Member of the House of Representatives
- In office 21 December 2012 – 21 November 2014
- Constituency: Tokyo PR
- In office 19 July 1993 – 27 September 1996
- Preceded by: Tamako Toguchi
- Succeeded by: Constituency abolished
- Constituency: Tokyo 4th

Mayor of Suginami
- In office 27 April 1999 – 31 May 2010
- Preceded by: Yasumasa Motohashi
- Succeeded by: Ryō Tanaka

Member of the Tokyo Metropolitan Assembly
- In office 23 July 1985 – 2 July 1993
- Constituency: Suginami Ward

Personal details
- Born: 8 January 1958 (age 68) Hachiōji, Tokyo, Japan
- Party: Liberal Democratic (1986–1992; 2018–present)
- Other political affiliations: NLC (1976–1986) JNP (1992–1994) NFP (1994–1998) Independent (1998–2010) SoJ (2010–2012) JRP (2012–2014) PJK (2014–2018)
- Alma mater: Kyoto University

= Hiroshi Yamada =

Japanese politician

Hiroshi Yamada (山田 宏, Yamada Hiroshi) is a Japanese politician of the Liberal Democratic Party who is serving as a member of the House of Councillors. He is a former member of the House of Representatives and was the inaugural Secretary-General of the Party for Future Generations, an opposition party formed in August 2014.

== Early life ==
Yamada is a graduate of Kyoto University (with a major in law).

== Political career ==
In April 2010 Yamada became chairman of the Spirit of Japan Party, which he founded for the Upper House election, with Hiroshi Nakada, the former mayor of Yokohama, and Hiroshi Saitō, the former governor of Yamagata.

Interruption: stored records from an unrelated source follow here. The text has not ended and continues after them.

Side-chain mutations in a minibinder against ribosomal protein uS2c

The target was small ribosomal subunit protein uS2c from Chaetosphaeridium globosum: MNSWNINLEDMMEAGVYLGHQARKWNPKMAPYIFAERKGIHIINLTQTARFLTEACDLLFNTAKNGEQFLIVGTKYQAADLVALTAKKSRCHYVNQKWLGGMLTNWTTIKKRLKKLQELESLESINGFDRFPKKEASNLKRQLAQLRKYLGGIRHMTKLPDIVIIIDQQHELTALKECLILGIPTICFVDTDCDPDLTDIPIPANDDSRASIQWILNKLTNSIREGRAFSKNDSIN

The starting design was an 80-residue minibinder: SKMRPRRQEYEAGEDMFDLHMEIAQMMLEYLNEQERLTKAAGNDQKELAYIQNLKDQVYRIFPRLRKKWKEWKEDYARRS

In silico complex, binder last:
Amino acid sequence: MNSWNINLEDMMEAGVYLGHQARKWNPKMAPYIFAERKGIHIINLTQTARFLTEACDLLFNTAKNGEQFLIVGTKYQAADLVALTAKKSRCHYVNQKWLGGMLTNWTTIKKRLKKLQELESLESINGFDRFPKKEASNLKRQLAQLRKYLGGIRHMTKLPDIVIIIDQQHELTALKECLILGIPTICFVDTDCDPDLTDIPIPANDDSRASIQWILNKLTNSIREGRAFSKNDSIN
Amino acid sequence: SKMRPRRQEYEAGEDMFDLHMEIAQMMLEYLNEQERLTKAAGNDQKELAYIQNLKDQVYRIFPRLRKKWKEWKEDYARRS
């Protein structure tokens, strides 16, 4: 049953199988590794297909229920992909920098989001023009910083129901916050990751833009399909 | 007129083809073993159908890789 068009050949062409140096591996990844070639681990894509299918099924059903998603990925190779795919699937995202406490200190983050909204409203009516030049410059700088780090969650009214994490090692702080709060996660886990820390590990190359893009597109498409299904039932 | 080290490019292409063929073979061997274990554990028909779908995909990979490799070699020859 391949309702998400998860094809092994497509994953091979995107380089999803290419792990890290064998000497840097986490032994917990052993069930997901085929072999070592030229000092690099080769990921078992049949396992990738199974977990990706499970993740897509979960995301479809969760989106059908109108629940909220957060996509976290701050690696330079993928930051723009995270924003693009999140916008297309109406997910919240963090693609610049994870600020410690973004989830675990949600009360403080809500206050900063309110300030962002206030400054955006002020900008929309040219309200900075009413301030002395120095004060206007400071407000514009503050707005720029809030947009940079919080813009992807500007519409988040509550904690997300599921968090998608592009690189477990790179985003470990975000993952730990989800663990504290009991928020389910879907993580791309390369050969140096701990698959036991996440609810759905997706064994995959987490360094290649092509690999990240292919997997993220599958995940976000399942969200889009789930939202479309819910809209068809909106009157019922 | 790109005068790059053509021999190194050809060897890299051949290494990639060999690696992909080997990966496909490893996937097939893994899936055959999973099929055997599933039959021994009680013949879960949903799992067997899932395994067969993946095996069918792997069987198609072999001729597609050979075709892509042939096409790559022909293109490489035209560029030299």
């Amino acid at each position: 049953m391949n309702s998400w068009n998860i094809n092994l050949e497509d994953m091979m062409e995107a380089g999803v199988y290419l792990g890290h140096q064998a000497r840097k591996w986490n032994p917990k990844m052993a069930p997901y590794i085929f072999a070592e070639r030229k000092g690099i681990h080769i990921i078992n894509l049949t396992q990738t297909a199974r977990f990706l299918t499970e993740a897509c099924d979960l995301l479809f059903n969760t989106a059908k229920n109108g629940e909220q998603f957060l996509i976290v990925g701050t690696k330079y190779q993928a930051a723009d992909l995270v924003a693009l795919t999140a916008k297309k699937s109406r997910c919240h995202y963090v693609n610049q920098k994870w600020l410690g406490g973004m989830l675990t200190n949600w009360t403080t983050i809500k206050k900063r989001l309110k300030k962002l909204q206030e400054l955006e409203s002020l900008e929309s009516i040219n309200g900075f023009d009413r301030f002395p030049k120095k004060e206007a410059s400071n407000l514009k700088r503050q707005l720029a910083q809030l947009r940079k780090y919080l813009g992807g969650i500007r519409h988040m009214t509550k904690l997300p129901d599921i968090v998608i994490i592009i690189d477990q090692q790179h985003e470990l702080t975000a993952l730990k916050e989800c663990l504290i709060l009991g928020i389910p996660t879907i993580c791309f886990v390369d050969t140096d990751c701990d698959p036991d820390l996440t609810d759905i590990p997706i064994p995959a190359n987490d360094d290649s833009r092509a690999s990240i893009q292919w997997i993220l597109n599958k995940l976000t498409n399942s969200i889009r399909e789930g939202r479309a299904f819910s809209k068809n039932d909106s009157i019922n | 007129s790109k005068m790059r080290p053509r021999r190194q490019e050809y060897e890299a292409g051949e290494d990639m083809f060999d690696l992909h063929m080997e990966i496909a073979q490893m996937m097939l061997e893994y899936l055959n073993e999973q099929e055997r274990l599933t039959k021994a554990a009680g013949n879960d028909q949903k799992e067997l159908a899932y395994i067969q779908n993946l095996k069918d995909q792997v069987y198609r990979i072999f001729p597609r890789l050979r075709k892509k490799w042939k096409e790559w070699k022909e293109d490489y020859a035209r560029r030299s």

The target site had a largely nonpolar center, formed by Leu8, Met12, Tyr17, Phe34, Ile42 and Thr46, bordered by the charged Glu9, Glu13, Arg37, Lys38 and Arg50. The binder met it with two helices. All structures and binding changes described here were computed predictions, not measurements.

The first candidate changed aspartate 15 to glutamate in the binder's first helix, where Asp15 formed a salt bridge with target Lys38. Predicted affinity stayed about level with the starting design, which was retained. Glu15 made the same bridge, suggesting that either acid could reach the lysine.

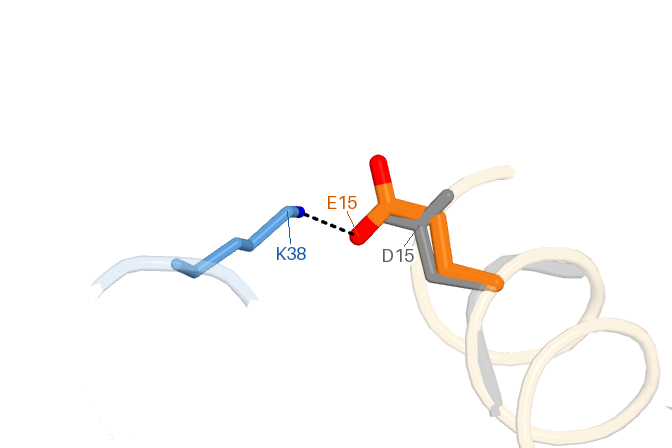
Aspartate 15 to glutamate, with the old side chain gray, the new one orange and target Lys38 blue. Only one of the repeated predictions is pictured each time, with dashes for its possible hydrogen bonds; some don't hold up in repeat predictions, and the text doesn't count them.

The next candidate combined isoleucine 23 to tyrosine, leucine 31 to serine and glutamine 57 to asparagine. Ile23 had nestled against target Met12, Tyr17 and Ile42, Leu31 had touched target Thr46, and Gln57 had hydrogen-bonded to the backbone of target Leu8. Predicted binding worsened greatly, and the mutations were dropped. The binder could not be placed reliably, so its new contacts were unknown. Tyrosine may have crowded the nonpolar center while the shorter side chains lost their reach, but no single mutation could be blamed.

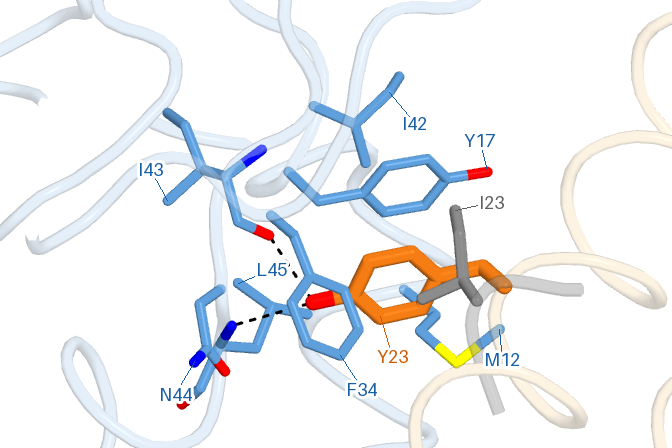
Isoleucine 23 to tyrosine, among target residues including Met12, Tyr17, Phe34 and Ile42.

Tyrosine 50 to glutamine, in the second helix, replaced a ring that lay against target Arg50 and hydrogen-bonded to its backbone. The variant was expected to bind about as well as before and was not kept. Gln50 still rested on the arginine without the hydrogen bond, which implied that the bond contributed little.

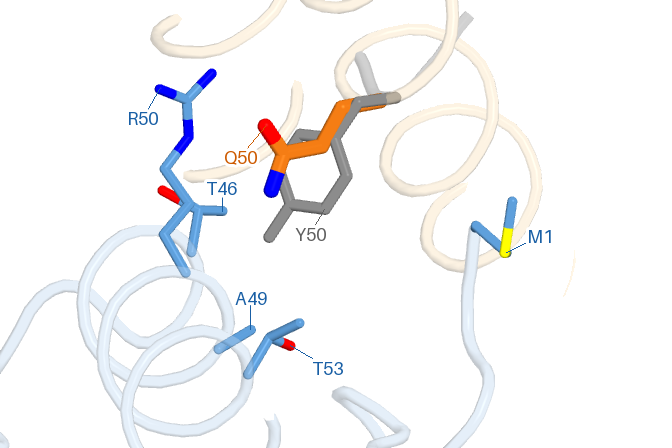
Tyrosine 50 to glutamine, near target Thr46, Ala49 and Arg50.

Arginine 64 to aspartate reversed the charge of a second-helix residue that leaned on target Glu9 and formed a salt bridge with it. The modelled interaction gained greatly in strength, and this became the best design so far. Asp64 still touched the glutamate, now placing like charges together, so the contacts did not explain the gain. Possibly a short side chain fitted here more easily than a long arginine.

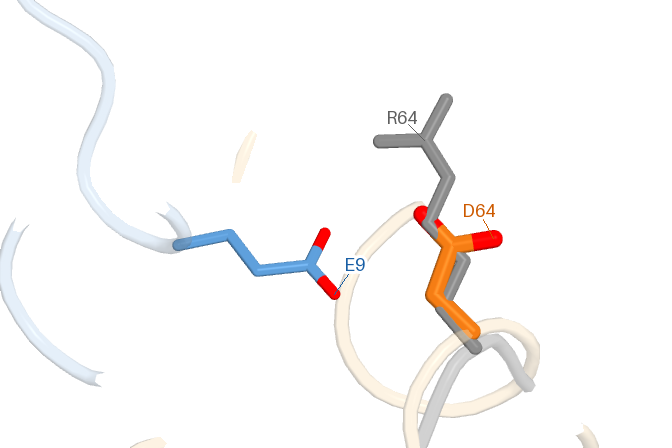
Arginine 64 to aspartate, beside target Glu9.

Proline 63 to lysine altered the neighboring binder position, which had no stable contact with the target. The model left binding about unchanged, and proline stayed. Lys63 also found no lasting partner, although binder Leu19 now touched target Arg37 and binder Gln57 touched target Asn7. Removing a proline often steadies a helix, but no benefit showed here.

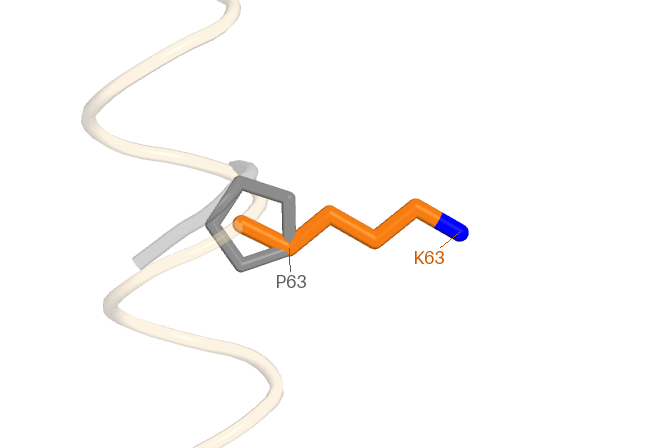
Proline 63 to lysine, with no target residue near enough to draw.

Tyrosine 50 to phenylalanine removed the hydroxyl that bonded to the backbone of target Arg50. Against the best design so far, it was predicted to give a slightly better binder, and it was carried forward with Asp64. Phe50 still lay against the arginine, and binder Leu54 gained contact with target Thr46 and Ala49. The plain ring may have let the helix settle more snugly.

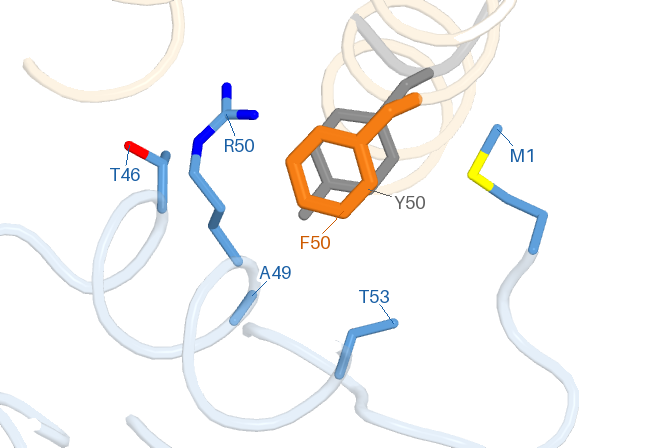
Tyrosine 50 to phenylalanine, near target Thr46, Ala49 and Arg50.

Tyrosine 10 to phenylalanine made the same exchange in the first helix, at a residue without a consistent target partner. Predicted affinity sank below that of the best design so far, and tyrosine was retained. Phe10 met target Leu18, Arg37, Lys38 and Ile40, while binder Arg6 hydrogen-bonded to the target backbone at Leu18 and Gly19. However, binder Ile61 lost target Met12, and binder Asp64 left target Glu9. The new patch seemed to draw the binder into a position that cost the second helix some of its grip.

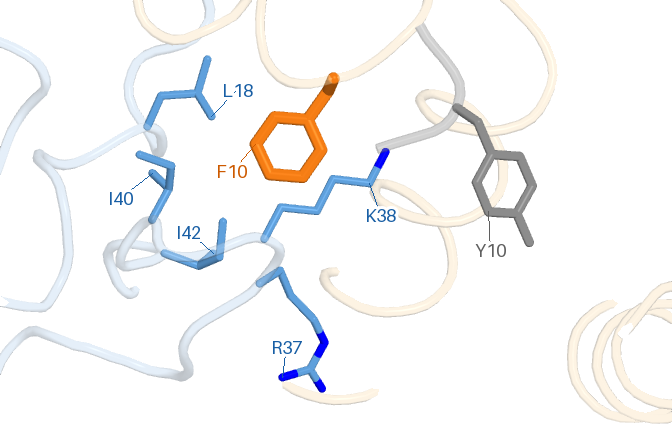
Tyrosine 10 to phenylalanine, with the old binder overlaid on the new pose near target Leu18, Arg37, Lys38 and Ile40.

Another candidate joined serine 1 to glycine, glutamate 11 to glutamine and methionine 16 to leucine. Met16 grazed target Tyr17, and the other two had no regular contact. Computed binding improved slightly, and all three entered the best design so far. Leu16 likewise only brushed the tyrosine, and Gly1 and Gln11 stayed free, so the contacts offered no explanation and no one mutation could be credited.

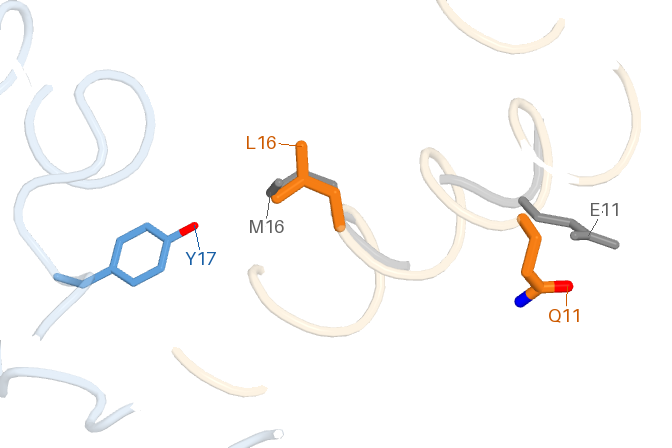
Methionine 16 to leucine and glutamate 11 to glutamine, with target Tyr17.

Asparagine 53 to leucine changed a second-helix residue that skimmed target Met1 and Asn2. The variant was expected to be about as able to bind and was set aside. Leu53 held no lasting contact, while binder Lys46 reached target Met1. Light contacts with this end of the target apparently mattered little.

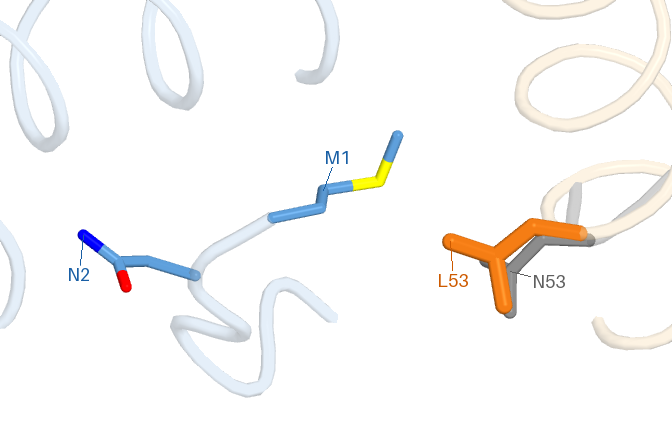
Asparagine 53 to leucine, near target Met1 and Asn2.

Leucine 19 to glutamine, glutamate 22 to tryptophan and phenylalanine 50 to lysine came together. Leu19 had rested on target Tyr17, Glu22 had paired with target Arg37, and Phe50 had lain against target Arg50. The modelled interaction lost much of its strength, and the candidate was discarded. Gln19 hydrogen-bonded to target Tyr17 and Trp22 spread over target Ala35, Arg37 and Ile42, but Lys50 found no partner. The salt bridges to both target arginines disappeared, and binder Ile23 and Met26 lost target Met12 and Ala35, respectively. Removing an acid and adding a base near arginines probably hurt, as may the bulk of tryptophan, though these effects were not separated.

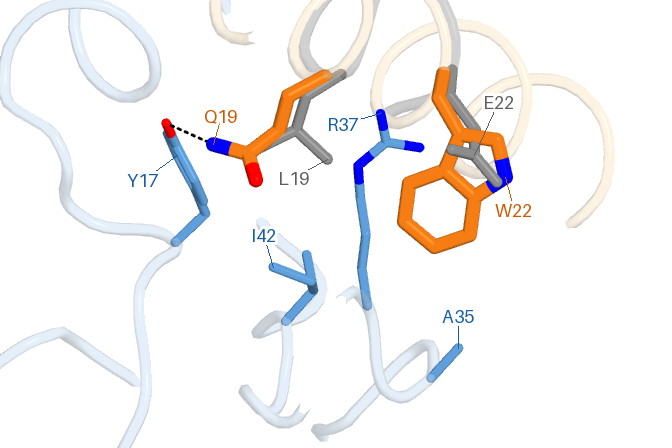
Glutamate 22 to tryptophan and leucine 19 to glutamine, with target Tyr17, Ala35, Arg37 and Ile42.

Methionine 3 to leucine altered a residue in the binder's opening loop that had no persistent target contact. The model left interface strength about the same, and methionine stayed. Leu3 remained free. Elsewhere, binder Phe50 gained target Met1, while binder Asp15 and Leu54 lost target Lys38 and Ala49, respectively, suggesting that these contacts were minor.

The party won a few seats at the prefectural and municipal level in the regional elections in 2011, and broke up in the fall of 2012 to join the Japan Restoration Party of the former governor of Tokyo Shintaro Ishihara, and later joined his Party for Future Generations.

Yamada lost his seat in the Diet in the December 2014 general election. In September 2015 it was announced that he would contest the 2016 House of Councillors election as a member of the Liberal Democratic Party.

Like Ishihara, Yamada is affiliated to the openly revisionist lobby Nippon Kaigi. He often gives lectures to local branches of the organization.